Quick, how many flavors of Kit Kat have you tried in your life? “Wait, Fidel, that’s a trick question right? I think I saw a white chocolate flavor before, but every one knows there is only one flavor Kit Kat.” Nope, it is not a trick question. You mean you’ve never tried corn flavor? Mashed edamame beans flavor? Or Miso soup flavor?
Ninety-eight. To date, there have been 98 different flavors of Kit Kat bars sold in Japan. There’s probably a lesser number of weed varieties to choose from in Amsterdam than there are Kit Kat flavors in Japan. They range from the choices above to flavors like:
Normal: Caramel, caramel macchiato, strawberry, cookies and milk, and tiramasu
Do I eat this or drink this: Caffe latte, calpis (a popular Japanese drink), Cola and lemon squash, ginger ale, and iced tea
Weirder than cosplay: Kiwifruit, lemon vinegar, sports drink, watermelon and salt, and wine
Now we’re approaching 2 Girls, 1 Cup territory Japan: Soy sauce, wasasbi, aloe yogurt, red bean, beet, and cucumber. Seriously, all they need is a rice and tuna or salmon flavor and you could make your own sushi roll out of Kit Kat bars.

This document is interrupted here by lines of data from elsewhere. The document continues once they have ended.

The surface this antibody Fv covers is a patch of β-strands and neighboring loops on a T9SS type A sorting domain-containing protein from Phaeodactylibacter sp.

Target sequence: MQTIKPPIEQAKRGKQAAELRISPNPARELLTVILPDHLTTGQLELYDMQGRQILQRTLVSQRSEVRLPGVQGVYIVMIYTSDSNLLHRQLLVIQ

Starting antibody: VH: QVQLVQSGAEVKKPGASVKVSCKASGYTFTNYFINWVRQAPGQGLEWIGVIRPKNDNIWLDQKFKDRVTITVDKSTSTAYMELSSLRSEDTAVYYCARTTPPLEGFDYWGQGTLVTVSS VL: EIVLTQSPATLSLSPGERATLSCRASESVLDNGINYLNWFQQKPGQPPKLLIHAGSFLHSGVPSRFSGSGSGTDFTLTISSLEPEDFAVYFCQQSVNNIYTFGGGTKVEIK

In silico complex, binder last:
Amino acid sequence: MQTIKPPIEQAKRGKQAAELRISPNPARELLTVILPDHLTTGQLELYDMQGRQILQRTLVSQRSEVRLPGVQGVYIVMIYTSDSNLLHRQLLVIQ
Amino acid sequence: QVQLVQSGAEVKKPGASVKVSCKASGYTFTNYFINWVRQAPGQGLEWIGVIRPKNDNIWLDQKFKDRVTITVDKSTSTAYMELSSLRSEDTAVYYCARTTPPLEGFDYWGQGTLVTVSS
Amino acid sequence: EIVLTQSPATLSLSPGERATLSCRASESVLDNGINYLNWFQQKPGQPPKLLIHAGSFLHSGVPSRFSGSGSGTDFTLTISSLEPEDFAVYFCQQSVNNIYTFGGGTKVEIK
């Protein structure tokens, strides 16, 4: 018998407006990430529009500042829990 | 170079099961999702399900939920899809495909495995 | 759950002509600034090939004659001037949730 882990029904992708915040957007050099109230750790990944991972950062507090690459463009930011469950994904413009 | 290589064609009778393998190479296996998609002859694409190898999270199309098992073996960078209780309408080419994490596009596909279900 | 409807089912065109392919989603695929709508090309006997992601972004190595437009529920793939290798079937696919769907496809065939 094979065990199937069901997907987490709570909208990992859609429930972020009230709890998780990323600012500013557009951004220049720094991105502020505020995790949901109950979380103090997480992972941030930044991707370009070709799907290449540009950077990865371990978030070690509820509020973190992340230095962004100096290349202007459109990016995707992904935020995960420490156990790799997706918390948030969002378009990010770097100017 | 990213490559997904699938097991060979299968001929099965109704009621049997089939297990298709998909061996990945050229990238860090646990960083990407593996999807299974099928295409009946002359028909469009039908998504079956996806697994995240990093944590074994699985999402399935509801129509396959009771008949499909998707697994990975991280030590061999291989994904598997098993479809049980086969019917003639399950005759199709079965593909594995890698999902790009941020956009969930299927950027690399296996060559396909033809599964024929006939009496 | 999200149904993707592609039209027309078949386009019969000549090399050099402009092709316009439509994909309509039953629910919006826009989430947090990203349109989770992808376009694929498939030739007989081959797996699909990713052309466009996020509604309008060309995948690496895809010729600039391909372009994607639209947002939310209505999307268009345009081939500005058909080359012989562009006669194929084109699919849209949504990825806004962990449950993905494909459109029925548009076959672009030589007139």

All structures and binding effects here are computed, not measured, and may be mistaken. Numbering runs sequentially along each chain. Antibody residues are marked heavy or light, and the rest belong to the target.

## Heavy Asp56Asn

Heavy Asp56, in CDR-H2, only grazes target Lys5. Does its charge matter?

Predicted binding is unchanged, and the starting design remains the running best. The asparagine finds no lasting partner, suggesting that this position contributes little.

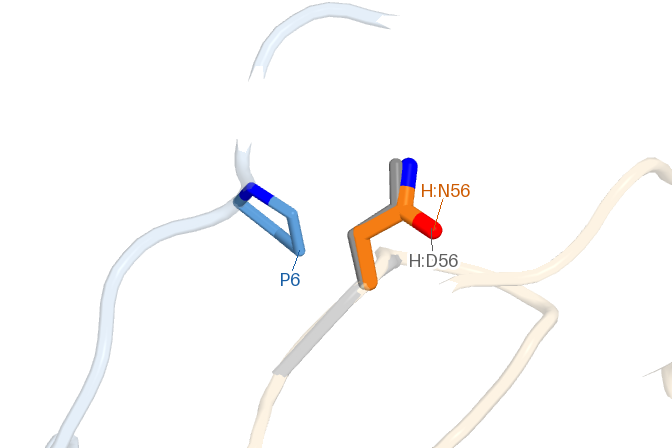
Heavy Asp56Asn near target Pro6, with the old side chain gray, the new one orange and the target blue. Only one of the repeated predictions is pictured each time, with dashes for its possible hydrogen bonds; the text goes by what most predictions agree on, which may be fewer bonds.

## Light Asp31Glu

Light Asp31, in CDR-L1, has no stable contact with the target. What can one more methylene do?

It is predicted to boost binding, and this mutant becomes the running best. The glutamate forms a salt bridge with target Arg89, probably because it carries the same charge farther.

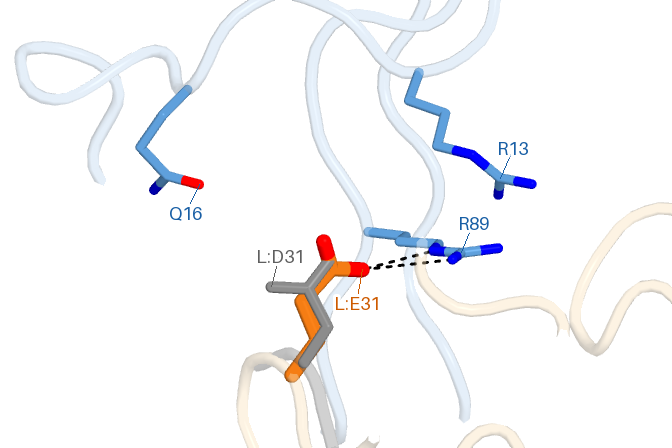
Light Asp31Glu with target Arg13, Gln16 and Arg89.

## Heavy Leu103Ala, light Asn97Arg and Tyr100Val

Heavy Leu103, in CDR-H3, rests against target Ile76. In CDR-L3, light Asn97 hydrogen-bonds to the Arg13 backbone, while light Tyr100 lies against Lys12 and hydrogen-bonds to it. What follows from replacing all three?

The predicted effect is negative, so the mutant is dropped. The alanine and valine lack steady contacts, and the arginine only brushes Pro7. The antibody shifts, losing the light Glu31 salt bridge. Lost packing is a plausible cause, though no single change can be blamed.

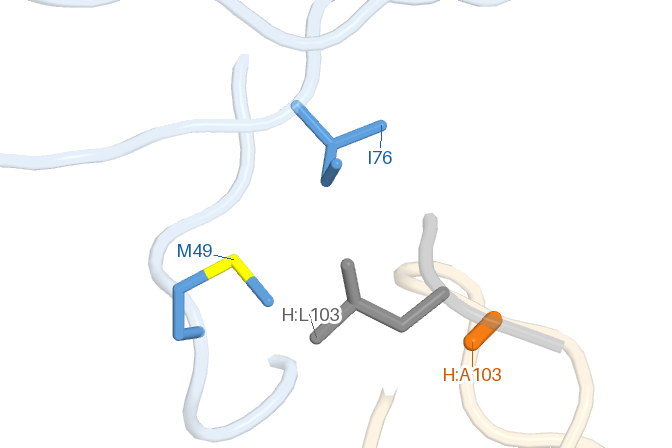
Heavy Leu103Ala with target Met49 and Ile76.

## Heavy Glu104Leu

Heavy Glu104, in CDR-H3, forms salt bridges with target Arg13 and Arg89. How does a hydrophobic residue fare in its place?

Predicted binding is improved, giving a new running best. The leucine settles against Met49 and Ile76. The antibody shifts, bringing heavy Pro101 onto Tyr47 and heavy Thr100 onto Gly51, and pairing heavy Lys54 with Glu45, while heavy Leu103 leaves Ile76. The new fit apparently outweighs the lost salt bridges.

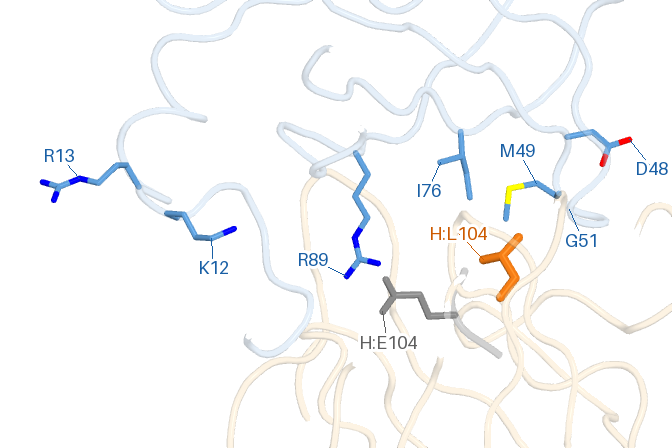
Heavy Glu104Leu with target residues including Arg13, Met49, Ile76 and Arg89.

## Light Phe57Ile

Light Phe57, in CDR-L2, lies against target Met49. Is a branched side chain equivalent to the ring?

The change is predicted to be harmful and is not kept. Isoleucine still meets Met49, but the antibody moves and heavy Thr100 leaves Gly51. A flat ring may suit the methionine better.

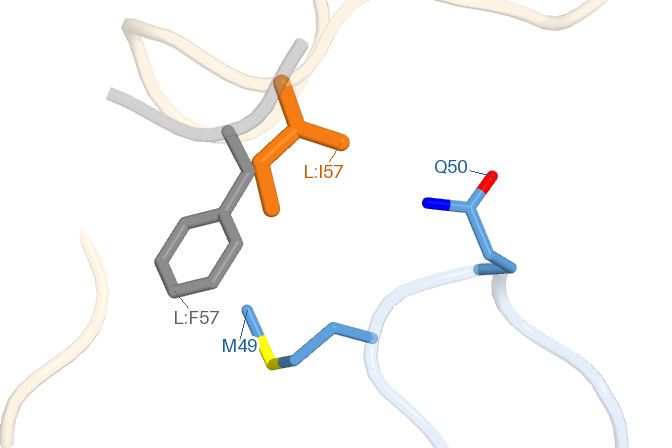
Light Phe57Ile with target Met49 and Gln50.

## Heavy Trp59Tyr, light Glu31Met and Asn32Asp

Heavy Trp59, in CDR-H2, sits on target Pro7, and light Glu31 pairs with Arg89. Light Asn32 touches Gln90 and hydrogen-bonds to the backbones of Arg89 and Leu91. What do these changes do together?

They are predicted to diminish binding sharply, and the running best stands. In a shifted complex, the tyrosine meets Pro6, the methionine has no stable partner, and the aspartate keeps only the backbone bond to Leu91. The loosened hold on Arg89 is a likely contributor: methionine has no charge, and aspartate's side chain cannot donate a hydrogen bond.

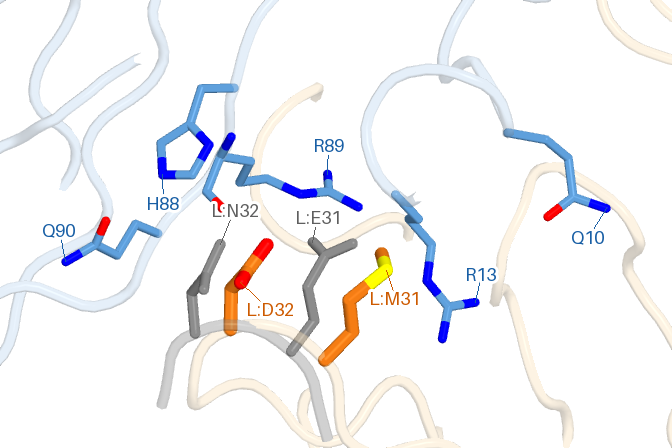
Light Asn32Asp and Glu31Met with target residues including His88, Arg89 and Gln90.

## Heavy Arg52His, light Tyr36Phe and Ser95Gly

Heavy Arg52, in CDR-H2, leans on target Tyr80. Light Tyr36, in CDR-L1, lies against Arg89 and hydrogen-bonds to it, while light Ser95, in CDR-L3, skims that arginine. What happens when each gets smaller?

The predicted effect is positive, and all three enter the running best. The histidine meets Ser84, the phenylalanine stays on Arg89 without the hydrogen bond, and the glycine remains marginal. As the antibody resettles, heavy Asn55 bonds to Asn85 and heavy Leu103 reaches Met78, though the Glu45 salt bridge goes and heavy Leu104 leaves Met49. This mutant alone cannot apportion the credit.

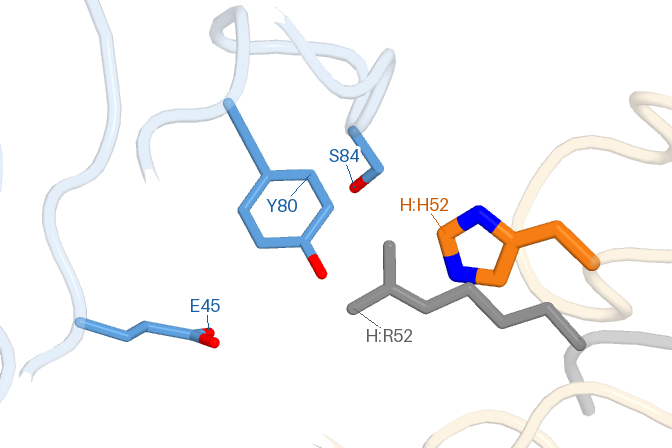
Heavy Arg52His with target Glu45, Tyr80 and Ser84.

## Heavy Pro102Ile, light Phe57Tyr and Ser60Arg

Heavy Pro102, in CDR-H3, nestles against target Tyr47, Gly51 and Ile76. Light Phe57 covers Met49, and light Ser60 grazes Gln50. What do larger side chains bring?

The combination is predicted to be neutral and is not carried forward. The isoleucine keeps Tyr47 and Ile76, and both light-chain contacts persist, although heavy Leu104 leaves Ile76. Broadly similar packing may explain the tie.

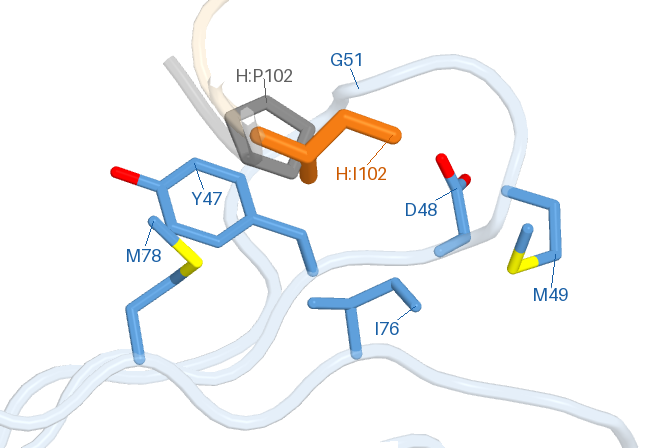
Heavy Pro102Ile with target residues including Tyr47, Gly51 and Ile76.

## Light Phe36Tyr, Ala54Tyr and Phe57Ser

Japan’s most popular flavor to date has been soy sauce, which is only sold widely in Tokyo. Each region and some cities have their own flavors. If you know Japan, you know that when people collect something, they will go to the far reaches of the Earth to complete a collection (don’t believe me, ask an avid Pokeman collector). Well then, it shouldn’t surprise you to hear that people will travel throughout Japan (mind you, Japan isn’t one big island. It is made up of many islands) to collect all the new varieties that the candy makers come up with.
Like myself, you’re probably wondering why there are so many flavors in Japan. I have your answer. Kit Kat is similar to the Japanese phrase, “Kittu katsu,” which is greeting of good luck. Thus, Kit Kats are given as good luck charms. Coupled with the afforementioned Japanese tendancy to want things that are hard to get, you now have a national craze. Since each region of Japan has their own regional taste, that is where you get all the crazy-to-us-Westerners flavors.
Okay so that still doesn’t 100% fully explain why just because you love roasted corn, you decided that it would be even better in a Kit Kat. The United States is a large country that’s full of regional flavors but you don’t see bbq Kit Kats in Memphis, lobster Kit Kats in Maine, cheesesteak Kit Kats in Philly, or jambalaya Kit Kats in New Orleans. Do any of my Japanese friends and readers want to help explain why your favorite food or drink has to made into a Kit Kat bar?
Well if you try one and don’t enjoy the taste, you could always wash the flavor out with this.
What about where you live. What’s a food, drink or candy that people consume that may be considered weird to a visitor?